High-Performance IoT Sensors for Agricultural Applications:
Japanese EKO Photovoltaic Sensor – MS-402:
The EKO MS-402 is an ISO first-class solar radiation sensor, designed for accurate measurement and temperature compensation in all weather conditions. With its robust brass mechanical structure, it is highly durable, making it suitable for harsh environmental conditions in agricultural settings.
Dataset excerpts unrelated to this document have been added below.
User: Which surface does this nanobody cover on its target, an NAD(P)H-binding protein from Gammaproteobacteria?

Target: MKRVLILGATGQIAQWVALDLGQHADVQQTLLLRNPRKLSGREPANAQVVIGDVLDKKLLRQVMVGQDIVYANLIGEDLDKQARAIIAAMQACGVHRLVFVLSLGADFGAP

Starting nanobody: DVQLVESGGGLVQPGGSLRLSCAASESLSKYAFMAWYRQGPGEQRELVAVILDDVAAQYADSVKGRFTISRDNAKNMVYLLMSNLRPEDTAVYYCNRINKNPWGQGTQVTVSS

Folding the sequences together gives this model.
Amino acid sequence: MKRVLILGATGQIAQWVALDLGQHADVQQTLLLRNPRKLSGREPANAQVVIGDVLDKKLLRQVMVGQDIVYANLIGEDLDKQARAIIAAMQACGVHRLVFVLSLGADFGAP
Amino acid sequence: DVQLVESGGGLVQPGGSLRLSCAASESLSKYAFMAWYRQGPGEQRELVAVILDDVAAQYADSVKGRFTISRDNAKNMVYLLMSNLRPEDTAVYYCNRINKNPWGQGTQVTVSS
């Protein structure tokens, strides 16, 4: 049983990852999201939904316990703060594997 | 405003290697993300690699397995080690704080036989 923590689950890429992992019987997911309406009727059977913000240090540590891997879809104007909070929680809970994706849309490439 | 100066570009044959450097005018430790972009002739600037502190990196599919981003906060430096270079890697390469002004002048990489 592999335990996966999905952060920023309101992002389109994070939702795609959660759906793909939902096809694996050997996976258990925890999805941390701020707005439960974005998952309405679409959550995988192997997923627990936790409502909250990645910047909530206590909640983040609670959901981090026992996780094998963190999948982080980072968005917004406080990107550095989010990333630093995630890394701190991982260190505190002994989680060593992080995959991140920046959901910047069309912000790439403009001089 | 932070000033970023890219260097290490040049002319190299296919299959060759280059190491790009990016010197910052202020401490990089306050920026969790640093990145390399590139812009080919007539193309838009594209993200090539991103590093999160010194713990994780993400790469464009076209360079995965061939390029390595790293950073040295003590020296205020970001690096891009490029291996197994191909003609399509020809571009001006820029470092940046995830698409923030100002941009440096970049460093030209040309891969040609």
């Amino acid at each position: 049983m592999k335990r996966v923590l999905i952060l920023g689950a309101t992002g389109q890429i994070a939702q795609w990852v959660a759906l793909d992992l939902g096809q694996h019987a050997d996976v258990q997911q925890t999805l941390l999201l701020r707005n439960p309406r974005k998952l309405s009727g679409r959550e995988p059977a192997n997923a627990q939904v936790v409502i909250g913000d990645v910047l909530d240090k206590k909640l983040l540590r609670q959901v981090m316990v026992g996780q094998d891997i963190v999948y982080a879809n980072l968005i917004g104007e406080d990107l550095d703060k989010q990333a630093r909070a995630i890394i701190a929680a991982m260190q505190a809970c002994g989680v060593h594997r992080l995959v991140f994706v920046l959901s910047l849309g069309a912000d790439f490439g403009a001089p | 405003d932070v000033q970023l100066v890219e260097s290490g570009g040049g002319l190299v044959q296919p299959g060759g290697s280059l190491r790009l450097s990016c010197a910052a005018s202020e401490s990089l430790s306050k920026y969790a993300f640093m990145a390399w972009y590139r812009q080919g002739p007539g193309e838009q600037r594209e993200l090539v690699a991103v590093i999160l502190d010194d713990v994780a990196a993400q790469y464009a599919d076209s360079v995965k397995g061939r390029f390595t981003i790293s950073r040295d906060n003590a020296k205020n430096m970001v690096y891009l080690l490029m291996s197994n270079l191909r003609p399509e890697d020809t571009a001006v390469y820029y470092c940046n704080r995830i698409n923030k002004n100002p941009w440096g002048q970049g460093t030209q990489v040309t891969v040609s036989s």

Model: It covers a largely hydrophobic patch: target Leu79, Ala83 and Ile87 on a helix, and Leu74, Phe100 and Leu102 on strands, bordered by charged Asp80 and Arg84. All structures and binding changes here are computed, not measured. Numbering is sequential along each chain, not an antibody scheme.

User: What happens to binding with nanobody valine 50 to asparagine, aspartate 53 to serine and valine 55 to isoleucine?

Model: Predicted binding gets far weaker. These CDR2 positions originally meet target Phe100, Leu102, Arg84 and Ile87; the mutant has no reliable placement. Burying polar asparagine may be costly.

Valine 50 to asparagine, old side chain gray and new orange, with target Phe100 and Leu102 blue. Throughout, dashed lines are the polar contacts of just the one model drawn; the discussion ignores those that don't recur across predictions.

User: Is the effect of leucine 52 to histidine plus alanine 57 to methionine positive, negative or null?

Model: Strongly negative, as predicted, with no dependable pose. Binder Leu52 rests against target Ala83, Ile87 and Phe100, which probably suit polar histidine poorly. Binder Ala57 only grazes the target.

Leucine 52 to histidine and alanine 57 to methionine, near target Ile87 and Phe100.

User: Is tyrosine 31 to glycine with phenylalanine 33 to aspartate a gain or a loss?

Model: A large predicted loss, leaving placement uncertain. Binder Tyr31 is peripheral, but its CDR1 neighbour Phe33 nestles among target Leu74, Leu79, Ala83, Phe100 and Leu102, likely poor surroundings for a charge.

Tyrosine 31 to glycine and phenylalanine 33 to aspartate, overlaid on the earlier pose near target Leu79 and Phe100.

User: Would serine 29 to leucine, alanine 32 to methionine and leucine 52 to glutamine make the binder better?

This sensor plays a crucial role in researching plant growth, photosynthesis, and vegetation indices.
Features of the EKO MS-402 Photovoltaic Sensor include:
- Class I Solar Radiation Meter: It meets the stringent requirements of ISO Class I standards for solar radiation measurement.
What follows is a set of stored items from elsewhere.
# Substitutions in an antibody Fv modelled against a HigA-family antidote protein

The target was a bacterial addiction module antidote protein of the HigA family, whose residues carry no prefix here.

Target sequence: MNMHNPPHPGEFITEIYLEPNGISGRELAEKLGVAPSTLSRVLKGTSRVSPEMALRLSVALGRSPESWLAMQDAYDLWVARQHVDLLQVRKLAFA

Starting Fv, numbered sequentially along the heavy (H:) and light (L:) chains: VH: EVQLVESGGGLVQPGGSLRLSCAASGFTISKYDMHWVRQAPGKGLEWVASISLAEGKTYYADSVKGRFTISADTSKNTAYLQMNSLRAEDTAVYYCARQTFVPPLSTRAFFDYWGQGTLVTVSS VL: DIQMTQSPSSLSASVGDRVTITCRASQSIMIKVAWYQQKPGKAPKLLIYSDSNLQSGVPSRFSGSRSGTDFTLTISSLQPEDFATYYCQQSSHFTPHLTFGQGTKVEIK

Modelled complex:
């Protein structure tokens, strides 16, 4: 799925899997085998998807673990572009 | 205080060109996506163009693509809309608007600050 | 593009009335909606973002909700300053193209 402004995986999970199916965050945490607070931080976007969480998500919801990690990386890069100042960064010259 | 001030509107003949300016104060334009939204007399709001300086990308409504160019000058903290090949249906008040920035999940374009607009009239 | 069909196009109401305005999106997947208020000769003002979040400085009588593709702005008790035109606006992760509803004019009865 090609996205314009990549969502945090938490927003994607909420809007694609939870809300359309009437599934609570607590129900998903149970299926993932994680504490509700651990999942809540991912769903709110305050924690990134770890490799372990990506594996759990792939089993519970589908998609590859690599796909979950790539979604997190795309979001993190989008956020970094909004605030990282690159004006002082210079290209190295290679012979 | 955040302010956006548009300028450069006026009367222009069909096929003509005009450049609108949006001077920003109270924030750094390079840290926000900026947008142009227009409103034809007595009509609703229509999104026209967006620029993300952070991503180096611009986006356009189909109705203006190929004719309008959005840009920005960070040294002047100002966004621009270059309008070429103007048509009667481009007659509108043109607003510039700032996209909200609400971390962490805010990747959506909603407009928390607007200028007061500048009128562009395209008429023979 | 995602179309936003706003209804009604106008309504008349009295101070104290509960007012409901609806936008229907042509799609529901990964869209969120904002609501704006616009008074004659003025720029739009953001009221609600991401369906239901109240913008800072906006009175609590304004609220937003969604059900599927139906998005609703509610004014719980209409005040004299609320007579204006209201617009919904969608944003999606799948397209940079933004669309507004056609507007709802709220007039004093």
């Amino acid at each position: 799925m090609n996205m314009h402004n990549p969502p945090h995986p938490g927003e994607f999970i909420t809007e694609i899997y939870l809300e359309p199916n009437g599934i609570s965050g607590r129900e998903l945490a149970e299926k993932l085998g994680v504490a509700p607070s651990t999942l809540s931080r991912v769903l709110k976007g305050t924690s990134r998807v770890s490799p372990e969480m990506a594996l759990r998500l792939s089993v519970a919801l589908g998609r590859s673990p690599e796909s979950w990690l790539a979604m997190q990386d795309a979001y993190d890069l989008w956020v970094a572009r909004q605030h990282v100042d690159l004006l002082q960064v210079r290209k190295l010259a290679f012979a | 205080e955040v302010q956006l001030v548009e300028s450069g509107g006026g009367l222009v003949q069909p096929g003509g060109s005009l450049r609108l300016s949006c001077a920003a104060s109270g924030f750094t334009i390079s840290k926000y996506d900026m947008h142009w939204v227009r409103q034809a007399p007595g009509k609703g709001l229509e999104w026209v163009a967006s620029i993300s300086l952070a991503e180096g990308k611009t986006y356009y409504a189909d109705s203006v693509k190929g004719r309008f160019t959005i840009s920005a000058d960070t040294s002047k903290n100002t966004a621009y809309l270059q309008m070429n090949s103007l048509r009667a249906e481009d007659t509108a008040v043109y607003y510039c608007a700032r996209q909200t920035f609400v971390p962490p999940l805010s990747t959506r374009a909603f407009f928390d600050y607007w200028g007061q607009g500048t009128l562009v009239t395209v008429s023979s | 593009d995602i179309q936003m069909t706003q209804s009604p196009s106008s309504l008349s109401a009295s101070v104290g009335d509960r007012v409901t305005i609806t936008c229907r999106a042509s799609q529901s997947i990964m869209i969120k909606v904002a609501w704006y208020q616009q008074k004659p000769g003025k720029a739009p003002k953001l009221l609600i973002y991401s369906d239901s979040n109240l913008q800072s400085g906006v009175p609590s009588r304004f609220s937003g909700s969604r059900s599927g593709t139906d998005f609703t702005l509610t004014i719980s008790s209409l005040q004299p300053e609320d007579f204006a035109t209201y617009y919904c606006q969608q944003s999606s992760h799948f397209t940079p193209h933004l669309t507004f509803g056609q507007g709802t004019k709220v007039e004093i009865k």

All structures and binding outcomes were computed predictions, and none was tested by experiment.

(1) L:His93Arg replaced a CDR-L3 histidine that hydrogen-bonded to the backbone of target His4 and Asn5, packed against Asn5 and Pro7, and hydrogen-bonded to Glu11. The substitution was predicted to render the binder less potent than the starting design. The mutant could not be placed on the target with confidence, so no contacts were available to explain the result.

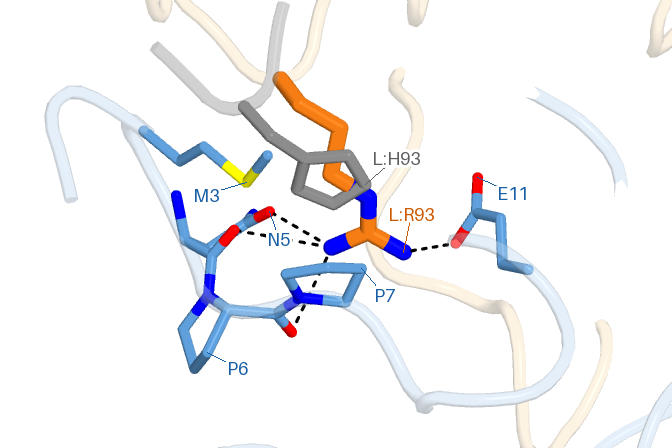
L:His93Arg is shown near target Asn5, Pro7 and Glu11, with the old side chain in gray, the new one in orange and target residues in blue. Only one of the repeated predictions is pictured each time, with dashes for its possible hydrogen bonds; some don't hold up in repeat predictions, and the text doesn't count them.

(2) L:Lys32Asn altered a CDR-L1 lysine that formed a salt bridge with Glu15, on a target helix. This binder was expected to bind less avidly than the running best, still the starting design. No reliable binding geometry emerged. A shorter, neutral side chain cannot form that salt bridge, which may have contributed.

- Response Time (95% < 8s): The sensor has a fast response time, capturing changes in solar radiation quickly.
- Temperature Compensation < 1% (50°C bandwidth): The sensor compensates for temperature changes to an accuracy level of less than 1%, ensuring precise measurements.
- Close to Class II Standard Specifications: The MS-402 is designed to be similar to the Class II standard sensor MS-802 but with additional improvements.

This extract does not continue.